**What you are asked to do**. Your job is to transcribe all the records that follow, excluding any pictures.

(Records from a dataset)
══════

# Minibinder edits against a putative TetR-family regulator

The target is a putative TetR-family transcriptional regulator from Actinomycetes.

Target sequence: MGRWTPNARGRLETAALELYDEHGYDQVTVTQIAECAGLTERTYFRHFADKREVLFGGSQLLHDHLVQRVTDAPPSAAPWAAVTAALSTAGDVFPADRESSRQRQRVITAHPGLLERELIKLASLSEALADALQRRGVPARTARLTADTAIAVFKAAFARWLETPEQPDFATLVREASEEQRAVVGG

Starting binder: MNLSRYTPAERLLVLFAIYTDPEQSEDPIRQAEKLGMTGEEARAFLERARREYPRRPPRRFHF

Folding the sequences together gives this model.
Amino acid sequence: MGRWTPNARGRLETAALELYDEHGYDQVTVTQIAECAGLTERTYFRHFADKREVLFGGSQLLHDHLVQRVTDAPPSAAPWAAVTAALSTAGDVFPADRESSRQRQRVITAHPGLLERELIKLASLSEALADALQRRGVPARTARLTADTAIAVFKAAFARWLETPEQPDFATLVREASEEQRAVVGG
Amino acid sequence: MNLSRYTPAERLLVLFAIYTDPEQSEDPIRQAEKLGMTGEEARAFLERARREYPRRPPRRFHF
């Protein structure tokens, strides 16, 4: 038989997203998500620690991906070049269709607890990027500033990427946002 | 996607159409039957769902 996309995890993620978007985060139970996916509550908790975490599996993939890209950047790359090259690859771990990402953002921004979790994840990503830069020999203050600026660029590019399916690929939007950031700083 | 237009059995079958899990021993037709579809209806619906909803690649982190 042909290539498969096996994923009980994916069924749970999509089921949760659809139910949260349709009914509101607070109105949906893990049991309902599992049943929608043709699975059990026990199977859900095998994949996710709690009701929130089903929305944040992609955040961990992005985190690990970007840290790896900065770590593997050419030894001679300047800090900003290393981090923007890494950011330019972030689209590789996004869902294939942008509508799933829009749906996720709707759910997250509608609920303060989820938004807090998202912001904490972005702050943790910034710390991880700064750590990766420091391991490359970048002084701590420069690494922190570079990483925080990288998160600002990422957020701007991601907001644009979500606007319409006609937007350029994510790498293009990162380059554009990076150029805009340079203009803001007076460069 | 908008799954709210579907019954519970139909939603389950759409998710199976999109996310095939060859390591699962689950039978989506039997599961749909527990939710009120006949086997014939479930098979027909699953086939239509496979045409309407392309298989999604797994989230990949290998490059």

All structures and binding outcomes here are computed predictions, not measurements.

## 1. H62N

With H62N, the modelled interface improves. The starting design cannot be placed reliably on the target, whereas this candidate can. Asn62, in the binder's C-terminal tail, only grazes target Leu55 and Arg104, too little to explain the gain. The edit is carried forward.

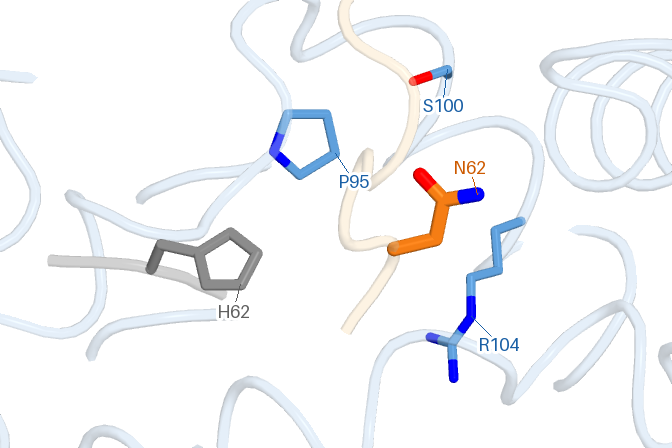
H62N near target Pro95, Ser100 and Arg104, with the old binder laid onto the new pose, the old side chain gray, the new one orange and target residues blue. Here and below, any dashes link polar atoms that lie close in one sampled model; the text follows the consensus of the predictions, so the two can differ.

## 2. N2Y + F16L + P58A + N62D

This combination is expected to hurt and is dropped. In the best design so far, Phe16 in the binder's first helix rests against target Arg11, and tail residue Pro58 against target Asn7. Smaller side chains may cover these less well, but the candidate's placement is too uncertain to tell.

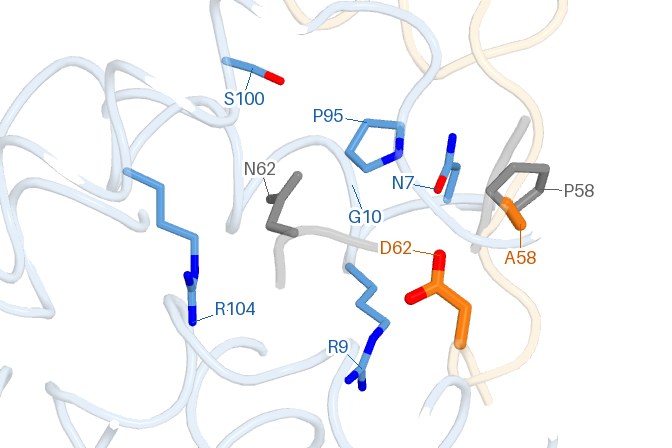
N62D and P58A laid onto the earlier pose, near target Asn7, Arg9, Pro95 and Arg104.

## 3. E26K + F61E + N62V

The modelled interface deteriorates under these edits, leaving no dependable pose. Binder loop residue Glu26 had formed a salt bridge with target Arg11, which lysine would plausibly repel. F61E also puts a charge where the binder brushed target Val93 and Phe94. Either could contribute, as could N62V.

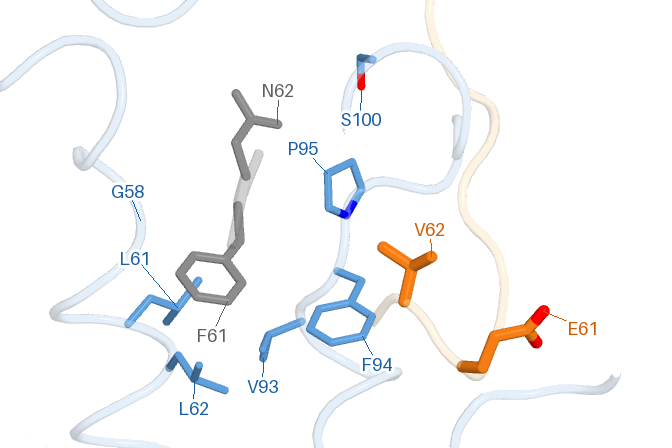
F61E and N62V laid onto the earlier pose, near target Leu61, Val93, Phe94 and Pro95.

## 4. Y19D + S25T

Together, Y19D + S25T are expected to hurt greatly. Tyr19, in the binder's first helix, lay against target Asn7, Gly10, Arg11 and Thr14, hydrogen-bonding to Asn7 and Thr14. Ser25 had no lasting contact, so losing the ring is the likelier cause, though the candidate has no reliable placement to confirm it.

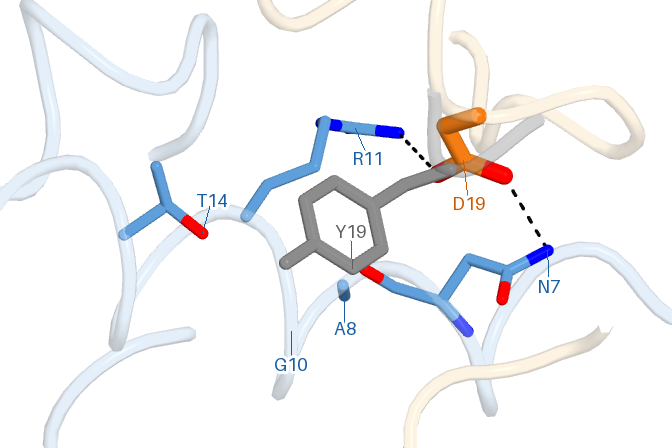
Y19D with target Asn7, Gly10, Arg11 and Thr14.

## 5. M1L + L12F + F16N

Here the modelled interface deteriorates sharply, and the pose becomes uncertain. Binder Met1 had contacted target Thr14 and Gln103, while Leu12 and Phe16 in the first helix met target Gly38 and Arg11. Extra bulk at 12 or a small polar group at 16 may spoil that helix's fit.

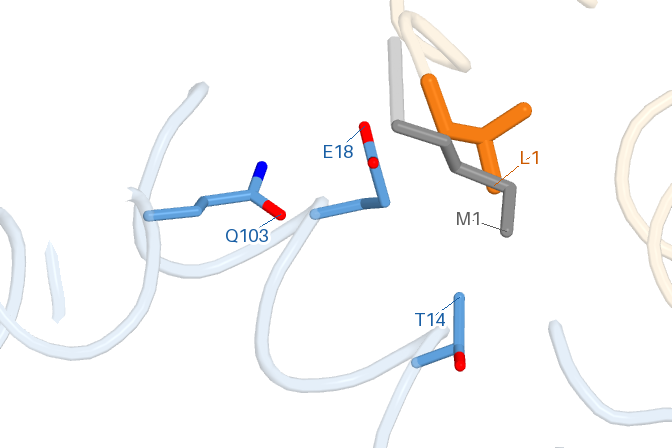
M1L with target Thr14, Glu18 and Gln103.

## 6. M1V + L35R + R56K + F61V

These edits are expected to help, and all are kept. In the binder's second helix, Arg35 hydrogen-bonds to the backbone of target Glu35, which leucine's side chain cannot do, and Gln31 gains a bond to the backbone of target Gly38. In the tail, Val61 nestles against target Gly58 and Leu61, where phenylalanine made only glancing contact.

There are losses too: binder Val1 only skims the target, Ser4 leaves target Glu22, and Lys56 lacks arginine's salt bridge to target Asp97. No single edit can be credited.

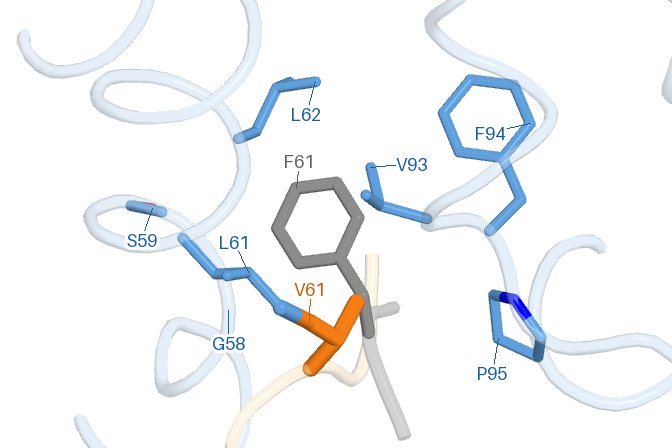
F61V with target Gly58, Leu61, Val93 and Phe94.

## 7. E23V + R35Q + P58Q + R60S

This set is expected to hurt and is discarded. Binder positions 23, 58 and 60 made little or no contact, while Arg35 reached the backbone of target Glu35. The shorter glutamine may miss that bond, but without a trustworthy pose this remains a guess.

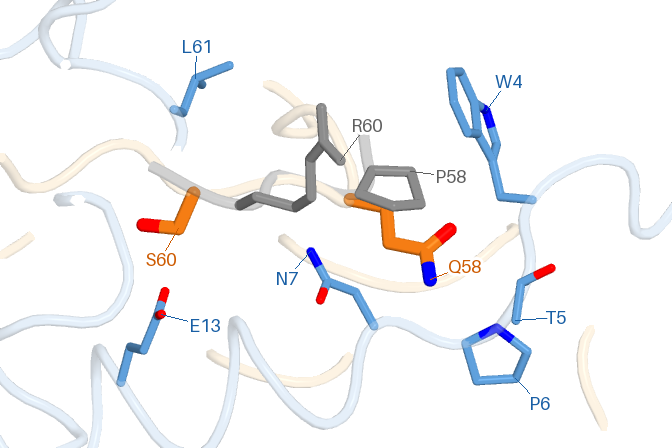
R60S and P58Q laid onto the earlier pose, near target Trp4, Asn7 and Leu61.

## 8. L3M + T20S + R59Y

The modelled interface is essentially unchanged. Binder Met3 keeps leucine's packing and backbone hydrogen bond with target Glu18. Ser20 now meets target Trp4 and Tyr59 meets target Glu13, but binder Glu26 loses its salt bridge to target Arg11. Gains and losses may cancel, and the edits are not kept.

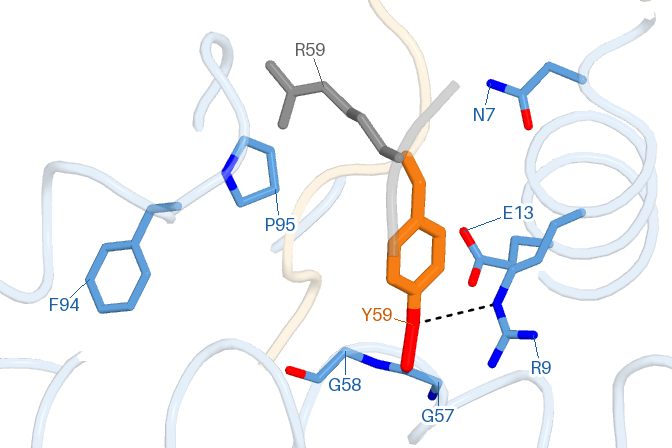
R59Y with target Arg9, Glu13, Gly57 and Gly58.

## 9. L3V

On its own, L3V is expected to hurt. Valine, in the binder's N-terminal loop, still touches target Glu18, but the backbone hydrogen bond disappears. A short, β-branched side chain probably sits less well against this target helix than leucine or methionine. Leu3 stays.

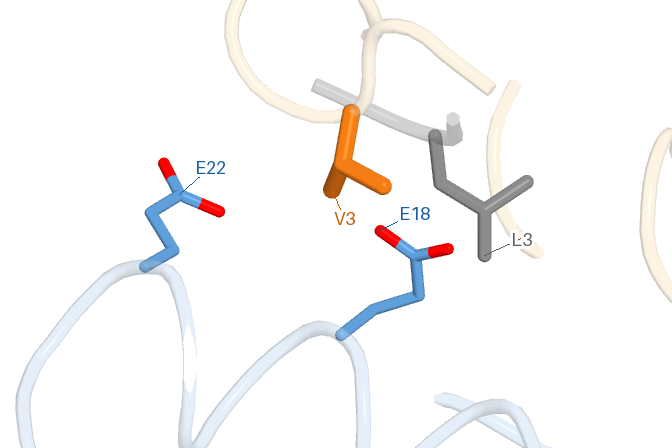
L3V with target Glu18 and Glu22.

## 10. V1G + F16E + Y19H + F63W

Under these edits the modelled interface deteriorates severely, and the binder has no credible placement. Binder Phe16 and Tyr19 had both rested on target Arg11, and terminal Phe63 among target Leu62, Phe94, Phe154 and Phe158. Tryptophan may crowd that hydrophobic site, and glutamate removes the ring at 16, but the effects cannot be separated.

══════

**Written reply**.
# Minibinder edits against a putative TetR-family regulator

The target is a putative TetR-family transcriptional regulator from Actinomycetes.

Target sequence: MGRWTPNARGRLETAALELYDEHGYDQVTVTQIAECAGLTERTYFRHFADKREVLFGGSQLLHDHLVQRVTDAPPSAAPWAAVTAALSTAGDVFPADRESSRQRQRVITAHPGLLERELIKLASLSEALADALQRRGVPARTARLTADTAIAVFKAAFARWLETPEQPDFATLVREASEEQRAVVGG

Starting binder: MNLSRYTPAERLLVLFAIYTDPEQSEDPIRQAEKLGMTGEEARAFLERARREYPRRPPRRFHF

Folding the sequences together gives this model.
Amino acid sequence: MGRWTPNARGRLETAALELYDEHGYDQVTVTQIAECAGLTERTYFRHFADKREVLFGGSQLLHDHLVQRVTDAPPSAAPWAAVTAALSTAGDVFPADRESSRQRQRVITAHPGLLERELIKLASLSEALADALQRRGVPARTARLTADTAIAVFKAAFARWLETPEQPDFATLVREASEEQRAVVGG
Amino acid sequence: MNLSRYTPAERLLVLFAIYTDPEQSEDPIRQAEKLGMTGEEARAFLERARREYPRRPPRRFHF
């Protein structure tokens, strides 16, 4: 038989997203998500620690991906070049269709607890990027500033990427946002 | 996607159409039957769902 996309995890993620978007985060139970996916509550908790975490599996993939890209950047790359090259690859771990990402953002921004979790994840990503830069020999203050600026660029590019399916690929939007950031700083 | 237009059995079958899990021993037709579809209806619906909803690649982190 042909290539498969096996994923009980994916069924749970999509089921949760659809139910949260349709009914509101607070109105949906893990049991309902599992049943929608043709699975059990026990199977859900095998994949996710709690009701929130089903929305944040992609955040961990992005985190690990970007840290790896900065770590593997050419030894001679300047800090900003290393981090923007890494950011330019972030689209590789996004869902294939942008509508799933829009749906996720709707759910997250509608609920303060989820938004807090998202912001904490972005702050943790910034710390991880700064750590990766420091391991490359970048002084701590420069690494922190570079990483925080990288998160600002990422957020701007991601907001644009979500606007319409006609937007350029994510790498293009990162380059554009990076150029805009340079203009803001007076460069 | 908008799954709210579907019954519970139909939603389950759409998710199976999109996310095939060859390591699962689950039978989506039997599961749909527990939710009120006949086997014939479930098979027909699953086939239509496979045409309407392309298989999604797994989230990949290998490059």

All structures and binding outcomes here are computed predictions, not measurements.

## 1. H62N

With H62N, the modelled interface improves. The starting design cannot be placed reliably on the target, whereas this candidate can. Asn62, in the binder's C-terminal tail, only grazes target Leu55 and Arg104, too little to explain the gain. The edit is carried forward.

H62N near target Pro95, Ser100 and Arg104, with the old binder laid onto the new pose, the old side chain gray, the new one orange and target residues blue. Here and below, any dashes link polar atoms that lie close in one sampled model; the text follows the consensus of the predictions, so the two can differ.

## 2. N2Y + F16L + P58A + N62D

This combination is expected to hurt and is dropped. In the best design so far, Phe16 in the binder's first helix rests against target Arg11, and tail residue Pro58 against target Asn7. Smaller side chains may cover these less well, but the candidate's placement is too uncertain to tell.

N62D and P58A laid onto the earlier pose, near target Asn7, Arg9, Pro95 and Arg104.

## 3. E26K + F61E + N62V

The modelled interface deteriorates under these edits, leaving no dependable pose. Binder loop residue Glu26 had formed a salt bridge with target Arg11, which lysine would plausibly repel. F61E also puts a charge where the binder brushed target Val93 and Phe94. Either could contribute, as could N62V.

F61E and N62V laid onto the earlier pose, near target Leu61, Val93, Phe94 and Pro95.

## 4. Y19D + S25T

Together, Y19D + S25T are expected to hurt greatly. Tyr19, in the binder's first helix, lay against target Asn7, Gly10, Arg11 and Thr14, hydrogen-bonding to Asn7 and Thr14. Ser25 had no lasting contact, so losing the ring is the likelier cause, though the candidate has no reliable placement to confirm it.

Y19D with target Asn7, Gly10, Arg11 and Thr14.

## 5. M1L + L12F + F16N

Here the modelled interface deteriorates sharply, and the pose becomes uncertain. Binder Met1 had contacted target Thr14 and Gln103, while Leu12 and Phe16 in the first helix met target Gly38 and Arg11. Extra bulk at 12 or a small polar group at 16 may spoil that helix's fit.

M1L with target Thr14, Glu18 and Gln103.

## 6. M1V + L35R + R56K + F61V

These edits are expected to help, and all are kept. In the binder's second helix, Arg35 hydrogen-bonds to the backbone of target Glu35, which leucine's side chain cannot do, and Gln31 gains a bond to the backbone of target Gly38. In the tail, Val61 nestles against target Gly58 and Leu61, where phenylalanine made only glancing contact.

There are losses too: binder Val1 only skims the target, Ser4 leaves target Glu22, and Lys56 lacks arginine's salt bridge to target Asp97. No single edit can be credited.

F61V with target Gly58, Leu61, Val93 and Phe94.

## 7. E23V + R35Q + P58Q + R60S

This set is expected to hurt and is discarded. Binder positions 23, 58 and 60 made little or no contact, while Arg35 reached the backbone of target Glu35. The shorter glutamine may miss that bond, but without a trustworthy pose this remains a guess.

R60S and P58Q laid onto the earlier pose, near target Trp4, Asn7 and Leu61.

## 8. L3M + T20S + R59Y

The modelled interface is essentially unchanged. Binder Met3 keeps leucine's packing and backbone hydrogen bond with target Glu18. Ser20 now meets target Trp4 and Tyr59 meets target Glu13, but binder Glu26 loses its salt bridge to target Arg11. Gains and losses may cancel, and the edits are not kept.

R59Y with target Arg9, Glu13, Gly57 and Gly58.

## 9. L3V

On its own, L3V is expected to hurt. Valine, in the binder's N-terminal loop, still touches target Glu18, but the backbone hydrogen bond disappears. A short, β-branched side chain probably sits less well against this target helix than leucine or methionine. Leu3 stays.

L3V with target Glu18 and Glu22.

## 10. V1G + F16E + Y19H + F63W

Under these edits the modelled interface deteriorates severely, and the binder has no credible placement. Binder Phe16 and Tyr19 had both rested on target Arg11, and terminal Phe63 among target Leu62, Phe94, Phe154 and Phe158. Tryptophan may crowd that hydrophobic site, and glutamate removes the ring at 16, but the effects cannot be separated.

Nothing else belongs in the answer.